* **TASK ITEM**
The lines from the first line of the entries through the line containing "The two are" are to be repeated exactly, with both of those lines included.

* **DATASET**

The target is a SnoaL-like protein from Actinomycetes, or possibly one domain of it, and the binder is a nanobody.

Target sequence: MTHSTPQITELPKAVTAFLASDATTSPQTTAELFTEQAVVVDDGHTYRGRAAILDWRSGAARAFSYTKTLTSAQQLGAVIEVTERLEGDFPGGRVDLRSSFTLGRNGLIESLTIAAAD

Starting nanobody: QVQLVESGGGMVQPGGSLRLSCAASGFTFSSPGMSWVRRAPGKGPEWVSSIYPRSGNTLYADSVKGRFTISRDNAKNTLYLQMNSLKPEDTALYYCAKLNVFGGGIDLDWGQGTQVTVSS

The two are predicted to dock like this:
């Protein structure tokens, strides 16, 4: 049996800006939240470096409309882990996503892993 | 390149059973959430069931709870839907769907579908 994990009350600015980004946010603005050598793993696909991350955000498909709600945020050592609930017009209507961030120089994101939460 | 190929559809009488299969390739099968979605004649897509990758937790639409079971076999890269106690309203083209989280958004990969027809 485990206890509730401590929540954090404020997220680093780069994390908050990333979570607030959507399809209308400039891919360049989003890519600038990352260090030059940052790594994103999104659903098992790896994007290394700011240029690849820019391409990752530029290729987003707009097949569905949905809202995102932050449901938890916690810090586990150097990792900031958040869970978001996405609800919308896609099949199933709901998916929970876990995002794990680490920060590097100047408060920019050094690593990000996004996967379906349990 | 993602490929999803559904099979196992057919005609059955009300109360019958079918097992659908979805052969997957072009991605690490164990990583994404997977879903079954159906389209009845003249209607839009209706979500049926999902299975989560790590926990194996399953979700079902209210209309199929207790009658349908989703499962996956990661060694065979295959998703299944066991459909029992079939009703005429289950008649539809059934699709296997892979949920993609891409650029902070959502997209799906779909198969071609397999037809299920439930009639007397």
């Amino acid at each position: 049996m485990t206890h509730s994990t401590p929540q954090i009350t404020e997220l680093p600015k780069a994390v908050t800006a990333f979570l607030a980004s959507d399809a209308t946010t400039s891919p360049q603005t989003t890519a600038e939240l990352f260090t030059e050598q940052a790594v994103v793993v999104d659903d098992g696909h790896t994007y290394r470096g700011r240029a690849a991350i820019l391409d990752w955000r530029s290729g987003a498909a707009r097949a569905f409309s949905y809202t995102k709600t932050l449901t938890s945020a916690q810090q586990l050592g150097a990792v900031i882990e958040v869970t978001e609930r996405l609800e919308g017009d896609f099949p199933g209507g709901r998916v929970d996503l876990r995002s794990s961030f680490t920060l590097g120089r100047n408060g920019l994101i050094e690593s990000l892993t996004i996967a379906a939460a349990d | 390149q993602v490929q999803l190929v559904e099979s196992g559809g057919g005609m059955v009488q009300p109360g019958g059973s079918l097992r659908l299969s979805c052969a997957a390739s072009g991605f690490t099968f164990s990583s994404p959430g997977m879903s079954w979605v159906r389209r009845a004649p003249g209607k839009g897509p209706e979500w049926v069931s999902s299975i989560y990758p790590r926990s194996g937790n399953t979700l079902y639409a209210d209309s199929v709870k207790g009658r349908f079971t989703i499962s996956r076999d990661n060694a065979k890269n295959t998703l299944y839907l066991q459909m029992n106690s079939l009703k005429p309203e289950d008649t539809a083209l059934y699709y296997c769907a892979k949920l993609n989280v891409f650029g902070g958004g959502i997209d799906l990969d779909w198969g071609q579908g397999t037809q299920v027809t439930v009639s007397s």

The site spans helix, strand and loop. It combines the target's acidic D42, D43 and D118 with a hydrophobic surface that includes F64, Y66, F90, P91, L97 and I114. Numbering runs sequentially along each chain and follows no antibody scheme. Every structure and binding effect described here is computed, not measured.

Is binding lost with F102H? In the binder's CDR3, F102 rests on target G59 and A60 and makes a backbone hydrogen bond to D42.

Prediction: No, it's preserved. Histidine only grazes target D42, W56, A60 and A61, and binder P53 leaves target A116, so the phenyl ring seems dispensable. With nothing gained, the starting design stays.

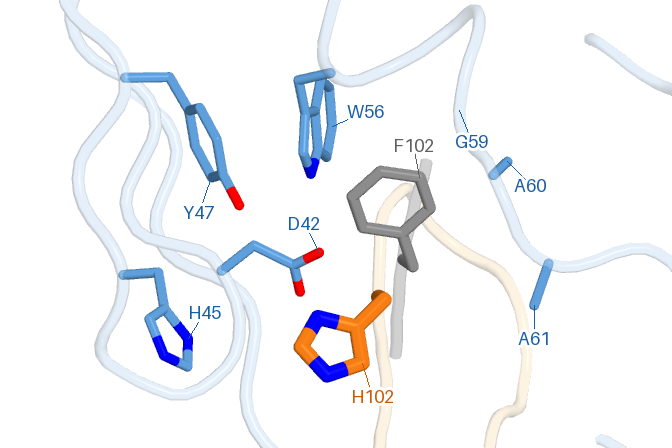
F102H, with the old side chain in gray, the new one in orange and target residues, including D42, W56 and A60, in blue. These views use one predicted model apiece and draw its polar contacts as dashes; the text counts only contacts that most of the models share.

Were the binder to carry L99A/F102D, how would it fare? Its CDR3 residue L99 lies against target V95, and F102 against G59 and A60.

* **EXERCISE OUTPUT**
The target is a SnoaL-like protein from Actinomycetes, or possibly one domain of it, and the binder is a nanobody.

Target sequence: MTHSTPQITELPKAVTAFLASDATTSPQTTAELFTEQAVVVDDGHTYRGRAAILDWRSGAARAFSYTKTLTSAQQLGAVIEVTERLEGDFPGGRVDLRSSFTLGRNGLIESLTIAAAD

Starting nanobody: QVQLVESGGGMVQPGGSLRLSCAASGFTFSSPGMSWVRRAPGKGPEWVSSIYPRSGNTLYADSVKGRFTISRDNAKNTLYLQMNSLKPEDTALYYCAKLNVFGGGIDLDWGQGTQVTVSS

The two are predicted to dock like this:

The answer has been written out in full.